- WHAT IS REQUIRED
What is needed is an exact copy of all the data.

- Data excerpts
------------------------------------------------------------------------

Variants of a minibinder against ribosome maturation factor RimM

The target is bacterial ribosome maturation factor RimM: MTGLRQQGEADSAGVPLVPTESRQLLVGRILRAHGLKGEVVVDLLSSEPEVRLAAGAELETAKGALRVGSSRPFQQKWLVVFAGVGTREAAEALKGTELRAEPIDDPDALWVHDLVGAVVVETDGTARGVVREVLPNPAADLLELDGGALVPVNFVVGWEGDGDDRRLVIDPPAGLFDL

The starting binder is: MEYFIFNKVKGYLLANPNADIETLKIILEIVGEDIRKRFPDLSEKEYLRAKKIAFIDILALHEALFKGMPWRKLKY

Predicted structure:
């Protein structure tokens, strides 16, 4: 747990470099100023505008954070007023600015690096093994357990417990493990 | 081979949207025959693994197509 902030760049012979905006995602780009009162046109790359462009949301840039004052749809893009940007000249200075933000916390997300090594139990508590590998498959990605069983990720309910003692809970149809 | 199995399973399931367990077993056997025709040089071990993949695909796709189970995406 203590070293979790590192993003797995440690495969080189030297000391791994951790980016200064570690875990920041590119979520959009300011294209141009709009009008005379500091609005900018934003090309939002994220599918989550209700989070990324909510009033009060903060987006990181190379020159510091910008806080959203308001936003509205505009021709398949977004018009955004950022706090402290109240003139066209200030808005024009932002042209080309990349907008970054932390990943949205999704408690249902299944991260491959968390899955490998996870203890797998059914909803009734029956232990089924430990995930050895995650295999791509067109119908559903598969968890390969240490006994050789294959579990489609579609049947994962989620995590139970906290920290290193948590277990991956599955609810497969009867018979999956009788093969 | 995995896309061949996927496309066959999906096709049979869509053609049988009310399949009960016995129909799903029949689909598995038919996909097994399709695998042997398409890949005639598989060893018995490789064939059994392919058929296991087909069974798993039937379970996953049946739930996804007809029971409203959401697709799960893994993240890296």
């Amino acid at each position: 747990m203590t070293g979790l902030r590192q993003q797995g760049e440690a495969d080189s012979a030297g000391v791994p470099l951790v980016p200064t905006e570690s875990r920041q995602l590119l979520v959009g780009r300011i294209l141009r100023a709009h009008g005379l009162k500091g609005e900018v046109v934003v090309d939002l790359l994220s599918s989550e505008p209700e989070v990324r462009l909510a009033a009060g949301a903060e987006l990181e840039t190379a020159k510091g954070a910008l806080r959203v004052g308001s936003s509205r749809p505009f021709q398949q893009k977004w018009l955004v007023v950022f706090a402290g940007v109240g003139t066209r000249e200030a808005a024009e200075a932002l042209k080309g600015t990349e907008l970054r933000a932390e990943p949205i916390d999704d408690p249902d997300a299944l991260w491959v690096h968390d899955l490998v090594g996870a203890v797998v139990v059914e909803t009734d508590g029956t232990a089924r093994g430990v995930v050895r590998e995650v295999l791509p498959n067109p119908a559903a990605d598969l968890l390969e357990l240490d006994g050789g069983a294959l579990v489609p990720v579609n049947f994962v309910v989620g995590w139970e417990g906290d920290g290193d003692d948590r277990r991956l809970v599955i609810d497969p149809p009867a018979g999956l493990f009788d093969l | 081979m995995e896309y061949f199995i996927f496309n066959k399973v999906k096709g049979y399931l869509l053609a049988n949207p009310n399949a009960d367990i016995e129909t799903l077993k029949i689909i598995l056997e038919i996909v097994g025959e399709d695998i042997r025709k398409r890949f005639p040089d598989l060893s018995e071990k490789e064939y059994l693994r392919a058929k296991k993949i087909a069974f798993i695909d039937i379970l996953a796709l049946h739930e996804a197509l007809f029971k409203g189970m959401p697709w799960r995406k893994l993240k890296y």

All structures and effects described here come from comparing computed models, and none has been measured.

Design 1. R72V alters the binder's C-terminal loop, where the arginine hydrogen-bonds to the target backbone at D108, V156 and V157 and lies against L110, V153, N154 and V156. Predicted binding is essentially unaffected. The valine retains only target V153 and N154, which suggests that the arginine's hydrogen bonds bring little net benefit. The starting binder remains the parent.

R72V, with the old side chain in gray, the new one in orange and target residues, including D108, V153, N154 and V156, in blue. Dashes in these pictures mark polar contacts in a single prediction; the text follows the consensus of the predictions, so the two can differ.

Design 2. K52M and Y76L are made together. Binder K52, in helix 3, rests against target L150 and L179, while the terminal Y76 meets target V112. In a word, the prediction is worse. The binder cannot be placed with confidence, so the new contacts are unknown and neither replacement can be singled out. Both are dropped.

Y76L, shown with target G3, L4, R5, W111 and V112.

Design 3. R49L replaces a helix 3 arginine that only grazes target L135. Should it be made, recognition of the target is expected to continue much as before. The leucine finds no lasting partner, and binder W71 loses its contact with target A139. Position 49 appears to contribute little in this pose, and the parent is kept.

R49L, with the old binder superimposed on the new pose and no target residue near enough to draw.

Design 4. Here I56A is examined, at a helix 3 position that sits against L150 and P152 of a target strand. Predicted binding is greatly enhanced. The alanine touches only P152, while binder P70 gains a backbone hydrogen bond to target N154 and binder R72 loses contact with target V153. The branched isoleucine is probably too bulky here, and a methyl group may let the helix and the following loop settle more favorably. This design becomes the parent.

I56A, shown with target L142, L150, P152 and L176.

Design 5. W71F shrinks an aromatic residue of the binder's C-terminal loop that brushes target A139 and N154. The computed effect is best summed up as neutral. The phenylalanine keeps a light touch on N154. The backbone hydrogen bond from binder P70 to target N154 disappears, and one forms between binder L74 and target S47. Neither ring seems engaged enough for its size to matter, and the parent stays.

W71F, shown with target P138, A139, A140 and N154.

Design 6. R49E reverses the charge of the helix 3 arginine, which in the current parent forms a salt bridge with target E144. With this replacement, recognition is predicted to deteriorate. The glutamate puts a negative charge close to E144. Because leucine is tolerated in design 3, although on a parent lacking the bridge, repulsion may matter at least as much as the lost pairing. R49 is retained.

------------------------------------------------------------------------

- TASK RESULT
Variants of a minibinder against ribosome maturation factor RimM

The target is bacterial ribosome maturation factor RimM: MTGLRQQGEADSAGVPLVPTESRQLLVGRILRAHGLKGEVVVDLLSSEPEVRLAAGAELETAKGALRVGSSRPFQQKWLVVFAGVGTREAAEALKGTELRAEPIDDPDALWVHDLVGAVVVETDGTARGVVREVLPNPAADLLELDGGALVPVNFVVGWEGDGDDRRLVIDPPAGLFDL

The starting binder is: MEYFIFNKVKGYLLANPNADIETLKIILEIVGEDIRKRFPDLSEKEYLRAKKIAFIDILALHEALFKGMPWRKLKY

Predicted structure:
């Protein structure tokens, strides 16, 4: 747990470099100023505008954070007023600015690096093994357990417990493990 | 081979949207025959693994197509 902030760049012979905006995602780009009162046109790359462009949301840039004052749809893009940007000249200075933000916390997300090594139990508590590998498959990605069983990720309910003692809970149809 | 199995399973399931367990077993056997025709040089071990993949695909796709189970995406 203590070293979790590192993003797995440690495969080189030297000391791994951790980016200064570690875990920041590119979520959009300011294209141009709009009008005379500091609005900018934003090309939002994220599918989550209700989070990324909510009033009060903060987006990181190379020159510091910008806080959203308001936003509205505009021709398949977004018009955004950022706090402290109240003139066209200030808005024009932002042209080309990349907008970054932390990943949205999704408690249902299944991260491959968390899955490998996870203890797998059914909803009734029956232990089924430990995930050895995650295999791509067109119908559903598969968890390969240490006994050789294959579990489609579609049947994962989620995590139970906290920290290193948590277990991956599955609810497969009867018979999956009788093969 | 995995896309061949996927496309066959999906096709049979869509053609049988009310399949009960016995129909799903029949689909598995038919996909097994399709695998042997398409890949005639598989060893018995490789064939059994392919058929296991087909069974798993039937379970996953049946739930996804007809029971409203959401697709799960893994993240890296």
């Amino acid at each position: 747990m203590t070293g979790l902030r590192q993003q797995g760049e440690a495969d080189s012979a030297g000391v791994p470099l951790v980016p200064t905006e570690s875990r920041q995602l590119l979520v959009g780009r300011i294209l141009r100023a709009h009008g005379l009162k500091g609005e900018v046109v934003v090309d939002l790359l994220s599918s989550e505008p209700e989070v990324r462009l909510a009033a009060g949301a903060e987006l990181e840039t190379a020159k510091g954070a910008l806080r959203v004052g308001s936003s509205r749809p505009f021709q398949q893009k977004w018009l955004v007023v950022f706090a402290g940007v109240g003139t066209r000249e200030a808005a024009e200075a932002l042209k080309g600015t990349e907008l970054r933000a932390e990943p949205i916390d999704d408690p249902d997300a299944l991260w491959v690096h968390d899955l490998v090594g996870a203890v797998v139990v059914e909803t009734d508590g029956t232990a089924r093994g430990v995930v050895r590998e995650v295999l791509p498959n067109p119908a559903a990605d598969l968890l390969e357990l240490d006994g050789g069983a294959l579990v489609p990720v579609n049947f994962v309910v989620g995590w139970e417990g906290d920290g290193d003692d948590r277990r991956l809970v599955i609810d497969p149809p009867a018979g999956l493990f009788d093969l | 081979m995995e896309y061949f199995i996927f496309n066959k399973v999906k096709g049979y399931l869509l053609a049988n949207p009310n399949a009960d367990i016995e129909t799903l077993k029949i689909i598995l056997e038919i996909v097994g025959e399709d695998i042997r025709k398409r890949f005639p040089d598989l060893s018995e071990k490789e064939y059994l693994r392919a058929k296991k993949i087909a069974f798993i695909d039937i379970l996953a796709l049946h739930e996804a197509l007809f029971k409203g189970m959401p697709w799960r995406k893994l993240k890296y």

All structures and effects described here come from comparing computed models, and none has been measured.

Design 1. R72V alters the binder's C-terminal loop, where the arginine hydrogen-bonds to the target backbone at D108, V156 and V157 and lies against L110, V153, N154 and V156. Predicted binding is essentially unaffected. The valine retains only target V153 and N154, which suggests that the arginine's hydrogen bonds bring little net benefit. The starting binder remains the parent.

R72V, with the old side chain in gray, the new one in orange and target residues, including D108, V153, N154 and V156, in blue. Dashes in these pictures mark polar contacts in a single prediction; the text follows the consensus of the predictions, so the two can differ.

Design 2. K52M and Y76L are made together. Binder K52, in helix 3, rests against target L150 and L179, while the terminal Y76 meets target V112. In a word, the prediction is worse. The binder cannot be placed with confidence, so the new contacts are unknown and neither replacement can be singled out. Both are dropped.

Y76L, shown with target G3, L4, R5, W111 and V112.

Design 3. R49L replaces a helix 3 arginine that only grazes target L135. Should it be made, recognition of the target is expected to continue much as before. The leucine finds no lasting partner, and binder W71 loses its contact with target A139. Position 49 appears to contribute little in this pose, and the parent is kept.

R49L, with the old binder superimposed on the new pose and no target residue near enough to draw.

Design 4. Here I56A is examined, at a helix 3 position that sits against L150 and P152 of a target strand. Predicted binding is greatly enhanced. The alanine touches only P152, while binder P70 gains a backbone hydrogen bond to target N154 and binder R72 loses contact with target V153. The branched isoleucine is probably too bulky here, and a methyl group may let the helix and the following loop settle more favorably. This design becomes the parent.

I56A, shown with target L142, L150, P152 and L176.

Design 5. W71F shrinks an aromatic residue of the binder's C-terminal loop that brushes target A139 and N154. The computed effect is best summed up as neutral. The phenylalanine keeps a light touch on N154. The backbone hydrogen bond from binder P70 to target N154 disappears, and one forms between binder L74 and target S47. Neither ring seems engaged enough for its size to matter, and the parent stays.

W71F, shown with target P138, A139, A140 and N154.

Design 6. R49E reverses the charge of the helix 3 arginine, which in the current parent forms a salt bridge with target E144. With this replacement, recognition is predicted to deteriorate. The glutamate puts a negative charge close to E144. Because leucine is tolerated in design 3, although on a parent lacking the bridge, repulsion may matter at least as much as the lost pairing. R49 is retained.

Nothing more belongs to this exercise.